There are already lots of ways that we can use cropland more efficiently, points out Elizabete Carmo-Silva, a professor of crop physiology at Lancaster University in the UK. Reducing food waste, eating less meat, and burning fewer crops for biofuels all help us get more edible calories out of every hectare of land. And we shouldn’t write photosynthesis off yet, either.

“We have nothing else that provides oxygen and food at basically very little cost to us,” says Carmo-Silva. She’s currently working on a project to increase the photosynthetic efficiency of cowpea—an important crop in Africa and Asia. “If we really want to tackle the challenge of food security and have food security everywhere in the world, we need to address it with multiple solutions,” she says. Her team is exploring whether it’s possible to use breeding or gene-editing to make versions of cowpea that are 20 percent more efficient when it comes to photosynthesis.

Finding ways to improve photosynthesis rather than bypassing it altogether might end up having a bigger impact on the world, says Amanda Cavanagh, a plant scientist at the University of Essex in the UK. “For things like soybean or maize or wheat, our inefficient photosynthesis is likely still to be our best bet for realizing gains in those crops.”
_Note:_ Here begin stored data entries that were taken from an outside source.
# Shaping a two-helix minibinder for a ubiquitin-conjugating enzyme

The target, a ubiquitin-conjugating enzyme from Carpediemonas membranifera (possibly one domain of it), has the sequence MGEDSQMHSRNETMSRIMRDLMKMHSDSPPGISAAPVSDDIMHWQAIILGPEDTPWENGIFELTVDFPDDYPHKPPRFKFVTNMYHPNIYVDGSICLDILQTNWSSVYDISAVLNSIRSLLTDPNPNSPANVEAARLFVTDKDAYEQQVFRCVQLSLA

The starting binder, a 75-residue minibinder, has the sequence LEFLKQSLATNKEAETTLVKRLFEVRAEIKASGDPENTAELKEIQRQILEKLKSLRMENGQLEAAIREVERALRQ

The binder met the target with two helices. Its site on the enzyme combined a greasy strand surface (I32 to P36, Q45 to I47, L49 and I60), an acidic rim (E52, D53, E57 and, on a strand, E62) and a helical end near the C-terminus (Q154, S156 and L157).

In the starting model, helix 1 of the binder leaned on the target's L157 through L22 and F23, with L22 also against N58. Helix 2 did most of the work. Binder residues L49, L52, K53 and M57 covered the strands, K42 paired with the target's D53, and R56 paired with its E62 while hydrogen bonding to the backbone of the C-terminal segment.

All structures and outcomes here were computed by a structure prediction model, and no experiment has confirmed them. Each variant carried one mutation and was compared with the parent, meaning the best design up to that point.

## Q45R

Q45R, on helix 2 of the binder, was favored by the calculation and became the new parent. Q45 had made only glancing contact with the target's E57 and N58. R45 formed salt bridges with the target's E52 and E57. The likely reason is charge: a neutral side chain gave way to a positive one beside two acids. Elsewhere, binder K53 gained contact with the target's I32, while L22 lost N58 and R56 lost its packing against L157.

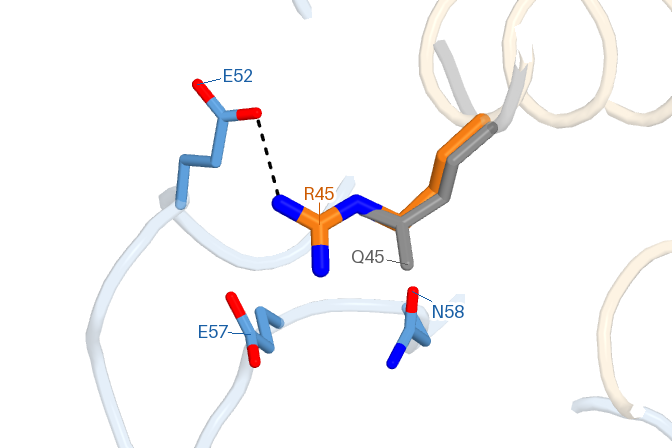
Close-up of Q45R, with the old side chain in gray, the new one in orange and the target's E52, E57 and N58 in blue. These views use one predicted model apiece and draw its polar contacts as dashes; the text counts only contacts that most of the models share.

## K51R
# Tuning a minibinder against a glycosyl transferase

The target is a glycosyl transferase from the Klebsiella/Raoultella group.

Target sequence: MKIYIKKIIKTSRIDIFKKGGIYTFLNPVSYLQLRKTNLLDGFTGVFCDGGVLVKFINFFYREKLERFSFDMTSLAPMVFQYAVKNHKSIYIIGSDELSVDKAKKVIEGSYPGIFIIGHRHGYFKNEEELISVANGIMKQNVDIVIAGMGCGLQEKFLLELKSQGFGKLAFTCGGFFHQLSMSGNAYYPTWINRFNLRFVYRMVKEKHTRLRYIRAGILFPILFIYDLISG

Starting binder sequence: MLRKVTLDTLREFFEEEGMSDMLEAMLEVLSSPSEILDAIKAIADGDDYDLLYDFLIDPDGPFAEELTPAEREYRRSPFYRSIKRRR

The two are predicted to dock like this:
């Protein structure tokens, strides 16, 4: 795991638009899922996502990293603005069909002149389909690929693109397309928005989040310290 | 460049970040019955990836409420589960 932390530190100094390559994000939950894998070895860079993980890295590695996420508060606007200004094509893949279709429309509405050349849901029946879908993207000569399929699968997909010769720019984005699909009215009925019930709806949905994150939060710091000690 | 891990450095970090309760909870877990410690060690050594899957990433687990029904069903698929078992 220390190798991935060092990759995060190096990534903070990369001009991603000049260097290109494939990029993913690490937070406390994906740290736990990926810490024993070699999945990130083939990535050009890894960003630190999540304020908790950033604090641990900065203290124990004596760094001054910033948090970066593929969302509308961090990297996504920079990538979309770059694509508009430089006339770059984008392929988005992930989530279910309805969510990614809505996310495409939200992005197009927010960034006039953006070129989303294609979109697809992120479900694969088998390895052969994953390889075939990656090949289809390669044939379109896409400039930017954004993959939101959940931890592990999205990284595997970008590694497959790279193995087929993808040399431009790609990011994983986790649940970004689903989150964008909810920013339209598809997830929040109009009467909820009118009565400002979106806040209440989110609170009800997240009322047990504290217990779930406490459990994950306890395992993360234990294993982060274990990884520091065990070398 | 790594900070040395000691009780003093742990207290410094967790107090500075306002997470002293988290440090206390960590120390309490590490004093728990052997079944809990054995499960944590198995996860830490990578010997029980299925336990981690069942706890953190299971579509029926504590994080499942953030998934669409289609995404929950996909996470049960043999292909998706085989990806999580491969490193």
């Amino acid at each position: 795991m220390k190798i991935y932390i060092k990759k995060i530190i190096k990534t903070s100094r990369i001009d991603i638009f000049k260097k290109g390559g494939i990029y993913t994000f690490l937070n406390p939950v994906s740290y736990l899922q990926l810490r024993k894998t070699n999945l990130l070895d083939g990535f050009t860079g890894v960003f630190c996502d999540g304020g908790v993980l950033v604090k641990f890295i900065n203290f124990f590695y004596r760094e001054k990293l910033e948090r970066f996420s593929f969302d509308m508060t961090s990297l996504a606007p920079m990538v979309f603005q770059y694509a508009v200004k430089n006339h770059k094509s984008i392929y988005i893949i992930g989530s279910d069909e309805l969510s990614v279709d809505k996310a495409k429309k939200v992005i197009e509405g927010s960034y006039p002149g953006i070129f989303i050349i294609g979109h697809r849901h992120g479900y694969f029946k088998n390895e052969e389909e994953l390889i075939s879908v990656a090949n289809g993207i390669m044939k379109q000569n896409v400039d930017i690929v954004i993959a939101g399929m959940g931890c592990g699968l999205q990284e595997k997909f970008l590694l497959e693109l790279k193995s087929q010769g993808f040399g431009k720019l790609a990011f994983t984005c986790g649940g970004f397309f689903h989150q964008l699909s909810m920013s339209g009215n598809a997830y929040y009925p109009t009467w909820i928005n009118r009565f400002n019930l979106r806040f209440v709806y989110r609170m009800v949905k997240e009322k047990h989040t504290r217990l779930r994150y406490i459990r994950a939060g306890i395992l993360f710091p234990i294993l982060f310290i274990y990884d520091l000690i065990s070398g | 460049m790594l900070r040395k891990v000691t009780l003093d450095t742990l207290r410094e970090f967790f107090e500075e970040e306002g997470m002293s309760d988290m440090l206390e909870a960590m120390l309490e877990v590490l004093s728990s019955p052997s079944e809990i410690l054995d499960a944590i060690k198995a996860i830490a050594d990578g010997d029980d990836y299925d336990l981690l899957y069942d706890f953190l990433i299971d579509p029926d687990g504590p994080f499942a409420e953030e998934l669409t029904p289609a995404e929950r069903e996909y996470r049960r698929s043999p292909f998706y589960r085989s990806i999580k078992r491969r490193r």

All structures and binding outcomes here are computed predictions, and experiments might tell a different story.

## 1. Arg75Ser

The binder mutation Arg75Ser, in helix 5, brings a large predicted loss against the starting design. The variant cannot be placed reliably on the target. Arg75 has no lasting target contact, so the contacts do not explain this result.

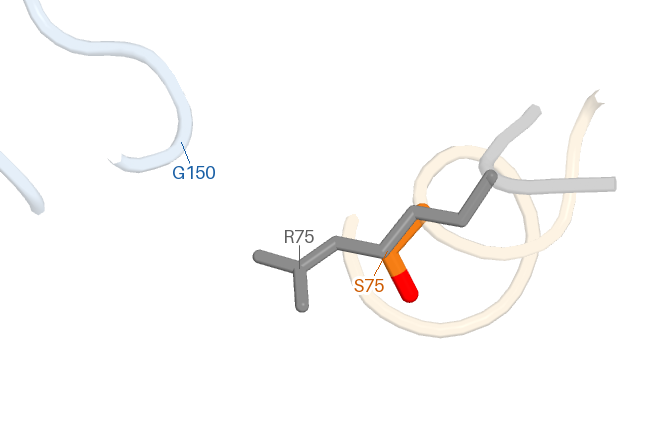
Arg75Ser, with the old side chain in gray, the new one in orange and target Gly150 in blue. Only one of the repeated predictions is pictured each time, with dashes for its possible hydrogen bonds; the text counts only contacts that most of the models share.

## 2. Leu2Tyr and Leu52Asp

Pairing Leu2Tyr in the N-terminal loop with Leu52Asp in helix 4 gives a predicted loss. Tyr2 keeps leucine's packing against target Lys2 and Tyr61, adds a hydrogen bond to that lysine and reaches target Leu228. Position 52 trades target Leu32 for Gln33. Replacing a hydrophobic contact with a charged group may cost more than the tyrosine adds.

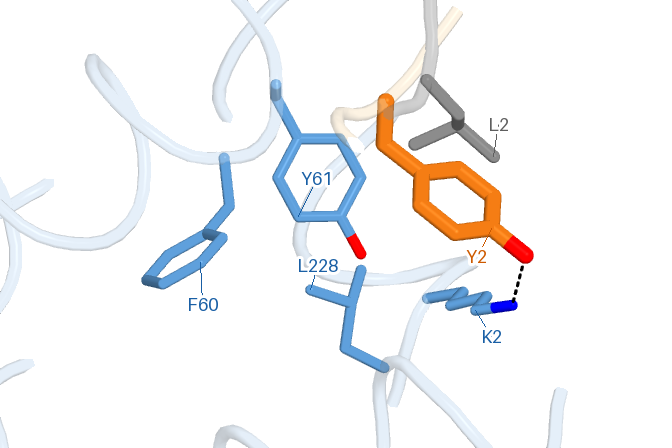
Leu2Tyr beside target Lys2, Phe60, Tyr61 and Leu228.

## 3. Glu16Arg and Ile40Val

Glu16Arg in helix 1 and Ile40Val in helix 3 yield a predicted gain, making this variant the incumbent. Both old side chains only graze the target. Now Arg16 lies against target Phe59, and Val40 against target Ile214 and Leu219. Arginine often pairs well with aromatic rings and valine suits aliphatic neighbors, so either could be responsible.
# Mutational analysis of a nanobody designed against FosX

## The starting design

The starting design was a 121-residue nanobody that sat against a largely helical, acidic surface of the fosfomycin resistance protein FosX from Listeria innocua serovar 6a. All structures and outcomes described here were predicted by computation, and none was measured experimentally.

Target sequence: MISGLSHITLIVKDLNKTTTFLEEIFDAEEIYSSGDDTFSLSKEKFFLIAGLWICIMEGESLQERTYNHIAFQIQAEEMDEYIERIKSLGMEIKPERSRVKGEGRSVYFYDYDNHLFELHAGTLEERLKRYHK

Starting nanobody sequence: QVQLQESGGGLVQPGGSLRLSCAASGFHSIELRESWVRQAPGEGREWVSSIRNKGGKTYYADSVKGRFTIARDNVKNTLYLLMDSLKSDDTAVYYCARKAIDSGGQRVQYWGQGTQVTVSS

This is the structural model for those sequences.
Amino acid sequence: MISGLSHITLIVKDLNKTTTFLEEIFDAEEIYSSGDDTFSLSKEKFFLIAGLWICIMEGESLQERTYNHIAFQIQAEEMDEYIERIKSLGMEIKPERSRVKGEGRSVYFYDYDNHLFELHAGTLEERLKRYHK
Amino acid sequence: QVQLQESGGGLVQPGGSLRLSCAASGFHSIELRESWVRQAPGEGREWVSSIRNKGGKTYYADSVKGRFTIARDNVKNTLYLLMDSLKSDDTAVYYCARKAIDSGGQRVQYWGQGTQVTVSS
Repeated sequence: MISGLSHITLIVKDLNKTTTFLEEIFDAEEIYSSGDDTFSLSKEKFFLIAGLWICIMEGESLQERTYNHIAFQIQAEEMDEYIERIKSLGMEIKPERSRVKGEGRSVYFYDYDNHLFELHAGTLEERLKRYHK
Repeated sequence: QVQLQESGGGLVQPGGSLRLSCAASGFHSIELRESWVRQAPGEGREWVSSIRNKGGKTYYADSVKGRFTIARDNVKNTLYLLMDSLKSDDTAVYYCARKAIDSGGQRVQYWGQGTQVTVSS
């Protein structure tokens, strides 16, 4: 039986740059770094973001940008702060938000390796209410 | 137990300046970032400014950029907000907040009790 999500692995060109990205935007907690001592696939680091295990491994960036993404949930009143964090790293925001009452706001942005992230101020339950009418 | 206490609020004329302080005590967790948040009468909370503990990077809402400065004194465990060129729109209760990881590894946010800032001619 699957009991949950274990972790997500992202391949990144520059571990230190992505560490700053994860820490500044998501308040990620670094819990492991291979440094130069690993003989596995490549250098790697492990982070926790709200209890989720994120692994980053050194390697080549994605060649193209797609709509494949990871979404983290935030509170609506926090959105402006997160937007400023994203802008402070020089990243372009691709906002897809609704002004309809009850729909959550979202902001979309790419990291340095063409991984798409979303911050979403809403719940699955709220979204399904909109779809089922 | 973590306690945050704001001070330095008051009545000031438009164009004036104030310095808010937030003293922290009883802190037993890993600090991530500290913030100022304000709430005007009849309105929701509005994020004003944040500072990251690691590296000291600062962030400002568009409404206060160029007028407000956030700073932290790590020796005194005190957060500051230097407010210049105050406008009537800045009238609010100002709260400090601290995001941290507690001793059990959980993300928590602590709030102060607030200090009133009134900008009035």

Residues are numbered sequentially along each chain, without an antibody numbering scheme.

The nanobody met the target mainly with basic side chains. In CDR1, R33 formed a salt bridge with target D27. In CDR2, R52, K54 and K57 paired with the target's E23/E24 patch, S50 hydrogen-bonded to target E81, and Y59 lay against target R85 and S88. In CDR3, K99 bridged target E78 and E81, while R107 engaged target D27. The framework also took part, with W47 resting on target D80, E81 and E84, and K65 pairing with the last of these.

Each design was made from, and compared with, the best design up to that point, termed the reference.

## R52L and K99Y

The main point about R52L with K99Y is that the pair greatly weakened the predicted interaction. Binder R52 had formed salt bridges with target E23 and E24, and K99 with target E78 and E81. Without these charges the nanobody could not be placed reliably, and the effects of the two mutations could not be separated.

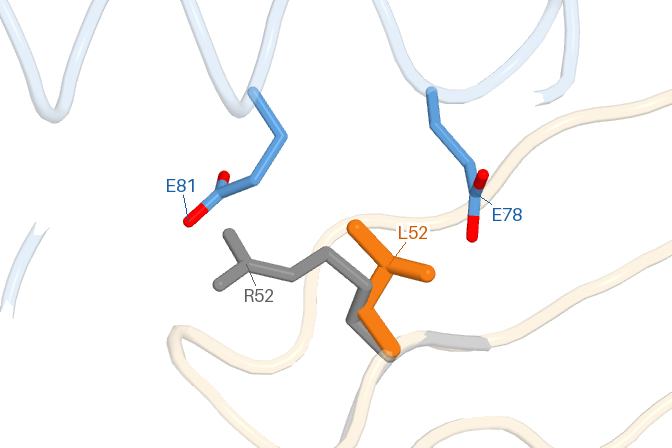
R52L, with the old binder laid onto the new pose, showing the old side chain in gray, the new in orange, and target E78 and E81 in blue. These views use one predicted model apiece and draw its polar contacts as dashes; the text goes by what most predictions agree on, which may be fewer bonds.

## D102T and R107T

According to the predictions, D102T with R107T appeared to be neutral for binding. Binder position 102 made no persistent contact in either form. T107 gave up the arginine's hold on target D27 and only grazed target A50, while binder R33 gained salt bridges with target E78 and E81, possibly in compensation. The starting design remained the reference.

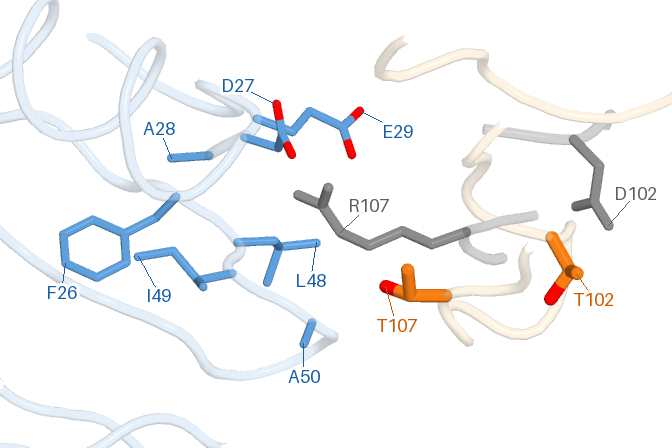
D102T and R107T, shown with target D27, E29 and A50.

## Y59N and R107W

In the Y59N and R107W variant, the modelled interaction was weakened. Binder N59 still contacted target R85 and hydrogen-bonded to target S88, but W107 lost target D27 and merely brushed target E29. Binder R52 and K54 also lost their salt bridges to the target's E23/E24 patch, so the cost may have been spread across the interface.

But Jinkerson’s work also raises some tricky questions about the kinds of food people will accept. Much of the work on improving photosynthesis involves gene-editing plants, which is still a controversial technology in parts of the world—particularly in the EU. Which is more natural: a gene-edited plant, or one that has never seen a ray of sunlight? And if one day we manage to grow tomatoes in the darkness, Cavanagh says, would they still be as tasty as those grown in the open air? If Jinkerson’s prototype food-growing device works as planned, NASA astronauts might be the first to have an answer.